Missing X-Coordinates:  0
Missing Y-Coordinates:  0
Missing residents  0
Check: Missing residents  0


In order to model total number of people that will most likely be affected within this region the 90% prediction intervall has to be calculated.

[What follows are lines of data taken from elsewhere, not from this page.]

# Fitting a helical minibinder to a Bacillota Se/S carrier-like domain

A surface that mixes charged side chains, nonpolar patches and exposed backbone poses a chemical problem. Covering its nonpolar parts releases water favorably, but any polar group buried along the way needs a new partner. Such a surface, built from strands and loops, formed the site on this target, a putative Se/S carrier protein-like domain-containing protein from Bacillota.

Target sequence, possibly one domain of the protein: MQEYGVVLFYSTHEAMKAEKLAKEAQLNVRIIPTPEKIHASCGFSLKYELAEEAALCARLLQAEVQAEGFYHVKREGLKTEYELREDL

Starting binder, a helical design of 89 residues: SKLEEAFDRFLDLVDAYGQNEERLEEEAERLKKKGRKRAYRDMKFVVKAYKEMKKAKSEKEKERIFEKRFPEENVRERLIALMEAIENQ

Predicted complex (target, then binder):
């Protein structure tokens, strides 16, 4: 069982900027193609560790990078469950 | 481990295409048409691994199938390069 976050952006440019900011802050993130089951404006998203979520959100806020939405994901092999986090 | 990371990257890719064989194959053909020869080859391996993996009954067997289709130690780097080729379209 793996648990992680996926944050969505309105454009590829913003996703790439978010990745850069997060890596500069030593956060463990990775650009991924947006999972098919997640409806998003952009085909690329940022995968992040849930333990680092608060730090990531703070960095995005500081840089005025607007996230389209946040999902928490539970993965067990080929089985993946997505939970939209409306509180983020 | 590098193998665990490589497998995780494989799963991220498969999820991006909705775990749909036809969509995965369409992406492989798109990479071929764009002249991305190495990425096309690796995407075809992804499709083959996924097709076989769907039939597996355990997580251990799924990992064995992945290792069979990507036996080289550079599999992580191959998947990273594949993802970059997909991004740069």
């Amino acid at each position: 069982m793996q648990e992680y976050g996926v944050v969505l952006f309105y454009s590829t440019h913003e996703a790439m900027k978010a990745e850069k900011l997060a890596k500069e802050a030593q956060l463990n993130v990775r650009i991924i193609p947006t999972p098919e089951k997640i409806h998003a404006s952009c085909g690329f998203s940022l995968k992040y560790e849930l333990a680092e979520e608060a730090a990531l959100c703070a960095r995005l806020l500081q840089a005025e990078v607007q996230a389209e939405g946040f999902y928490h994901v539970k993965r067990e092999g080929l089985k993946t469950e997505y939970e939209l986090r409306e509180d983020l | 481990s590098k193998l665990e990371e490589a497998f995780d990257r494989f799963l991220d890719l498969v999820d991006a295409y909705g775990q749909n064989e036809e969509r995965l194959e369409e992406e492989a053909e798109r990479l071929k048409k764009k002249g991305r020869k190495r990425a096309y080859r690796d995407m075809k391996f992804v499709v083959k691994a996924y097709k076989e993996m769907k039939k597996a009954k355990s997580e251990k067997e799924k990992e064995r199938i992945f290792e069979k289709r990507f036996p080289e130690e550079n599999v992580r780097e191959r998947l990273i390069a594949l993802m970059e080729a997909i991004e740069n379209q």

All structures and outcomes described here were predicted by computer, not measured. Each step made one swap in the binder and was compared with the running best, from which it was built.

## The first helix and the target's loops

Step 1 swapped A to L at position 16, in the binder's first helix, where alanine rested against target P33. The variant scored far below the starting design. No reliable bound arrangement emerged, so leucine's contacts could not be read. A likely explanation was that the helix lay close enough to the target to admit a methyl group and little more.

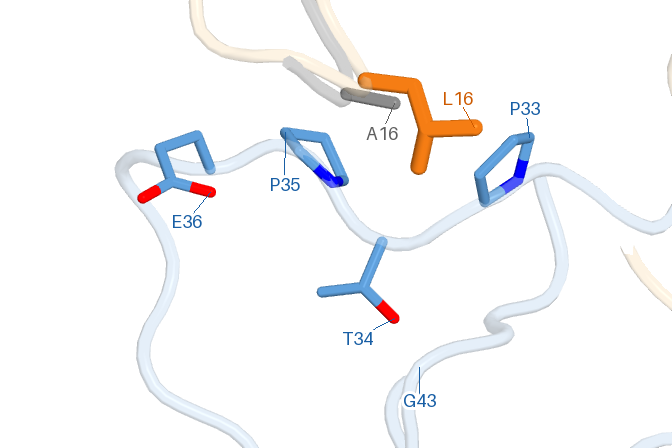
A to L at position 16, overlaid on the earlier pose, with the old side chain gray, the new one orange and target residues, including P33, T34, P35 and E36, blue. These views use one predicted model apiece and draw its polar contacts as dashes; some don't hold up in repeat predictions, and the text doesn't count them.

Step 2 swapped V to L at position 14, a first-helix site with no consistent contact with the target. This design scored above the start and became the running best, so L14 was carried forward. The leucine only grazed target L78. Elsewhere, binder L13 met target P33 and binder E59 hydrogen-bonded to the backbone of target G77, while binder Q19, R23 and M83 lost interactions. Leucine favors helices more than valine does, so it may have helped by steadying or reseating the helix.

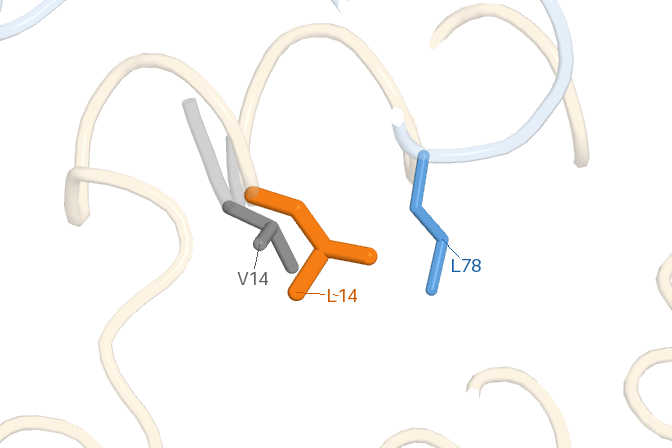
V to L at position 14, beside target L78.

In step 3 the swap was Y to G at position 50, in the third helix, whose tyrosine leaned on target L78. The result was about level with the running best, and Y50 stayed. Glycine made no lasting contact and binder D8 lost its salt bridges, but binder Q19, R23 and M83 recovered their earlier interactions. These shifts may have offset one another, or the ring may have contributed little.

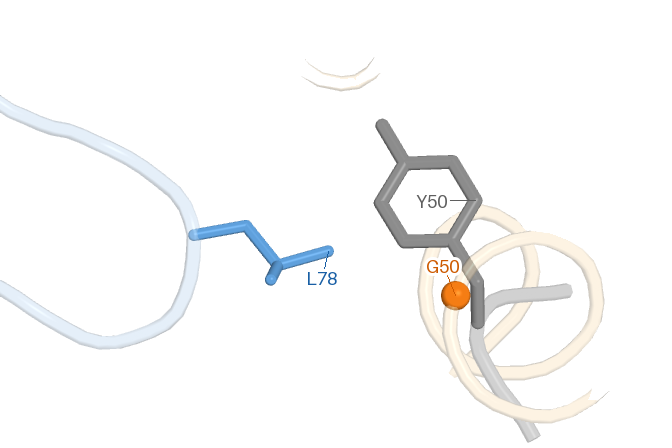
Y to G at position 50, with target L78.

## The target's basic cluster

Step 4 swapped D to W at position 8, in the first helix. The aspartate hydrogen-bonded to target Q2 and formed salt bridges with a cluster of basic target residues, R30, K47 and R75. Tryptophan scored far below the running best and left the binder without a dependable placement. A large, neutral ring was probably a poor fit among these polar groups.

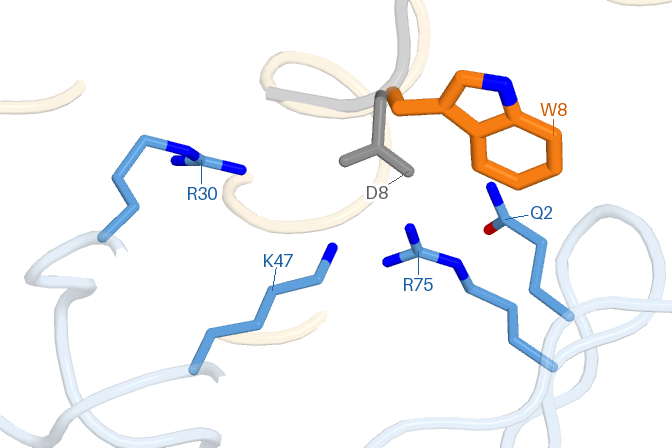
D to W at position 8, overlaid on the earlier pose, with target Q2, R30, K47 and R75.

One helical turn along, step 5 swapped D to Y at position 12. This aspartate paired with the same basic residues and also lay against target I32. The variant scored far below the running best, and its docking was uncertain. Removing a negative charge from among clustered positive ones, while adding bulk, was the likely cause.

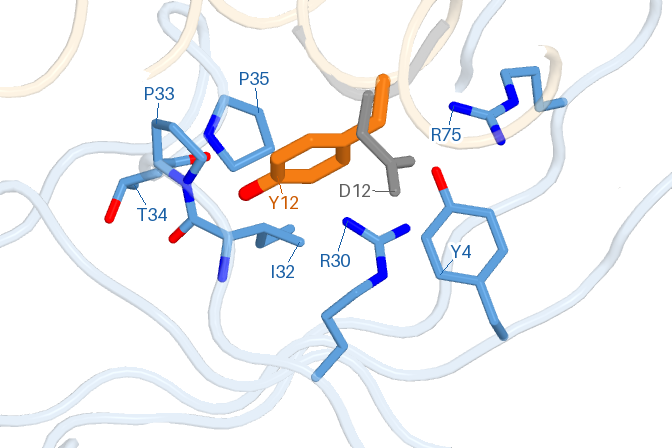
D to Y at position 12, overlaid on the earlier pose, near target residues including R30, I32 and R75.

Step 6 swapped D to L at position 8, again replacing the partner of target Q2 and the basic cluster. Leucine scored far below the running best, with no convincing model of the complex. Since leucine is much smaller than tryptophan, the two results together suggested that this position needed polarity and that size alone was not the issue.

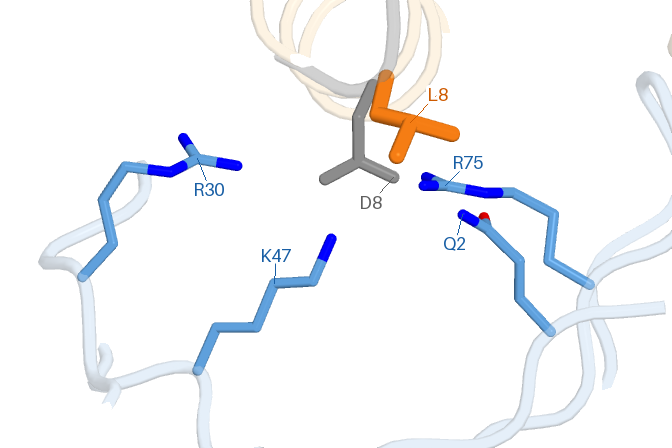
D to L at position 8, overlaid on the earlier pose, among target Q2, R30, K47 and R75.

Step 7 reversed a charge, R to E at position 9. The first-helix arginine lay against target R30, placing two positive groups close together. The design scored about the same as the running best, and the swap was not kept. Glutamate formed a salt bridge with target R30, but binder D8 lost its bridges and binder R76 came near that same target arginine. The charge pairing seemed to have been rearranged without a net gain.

Note: Scikit-learn does not have built error estimates for doing inference. Thats why statsmodels is used here.

In :
## OLS Model for X-Variable
ols = OLS(x_train, Z_, missing = 'drop', hasconst = True)

ols_result = ols.fit()
prstd, x_iv_l, x_iv_u = wls_prediction_std(ols_result, Z_predict, alpha = 0.1)
x_mean_pred = ols_result.predict(Z_predict)
n = x_iv_l.shape - 1

print '90% prediction intervall for the X-Coordinate: [', x_iv_l[n], ', ', x_iv_u[n], ']'

## OLS Model for Y-Variable
ols = OLS(y_train, Z_)
ols_result = ols.fit()
prstd, y_iv_l, y_iv_u = wls_prediction_std(ols_result, Z_predict, alpha = 0.1)
y_mean_pred = ols_result.predict(Z_predict)
print '90% prediction intervall for the Y-Coordinate: [', y_iv_l[n], ', ', y_iv_u[n], ']'

90% prediction intervall for the X-Coordinate: [ 7241.70537576 ,  7406.29462424 ]
90% prediction intervall for the Y-Coordinate: [ 6807.96209265 ,  7088.03790735 ]

In :
people_in_90p_region = sum(df_pop['residents'][(df_pop['x'] >= x_iv_l[n]) & (df_pop['x'] <= x_iv_u[n]) & (df_pop['y'] >= y_iv_l[n]) & (df_pop['y'] <= y_iv_u[n])])
print "The 90% impact region is rather large, i.e., :", people_in_90p_region, " people are in the region"
print "That means", round((people_in_90p_region / sum(df_pop['residents'])) * 100, 2),"% of all people life in the 90% impact region."

The 90% impact region is rather large, i.e., : 0  people are in the region
That means 0.0 % of all people life in the 90% impact region.


The above calculations show, that the 90% prediction intervall is very large and a large amount of the population is impacted by the metorid.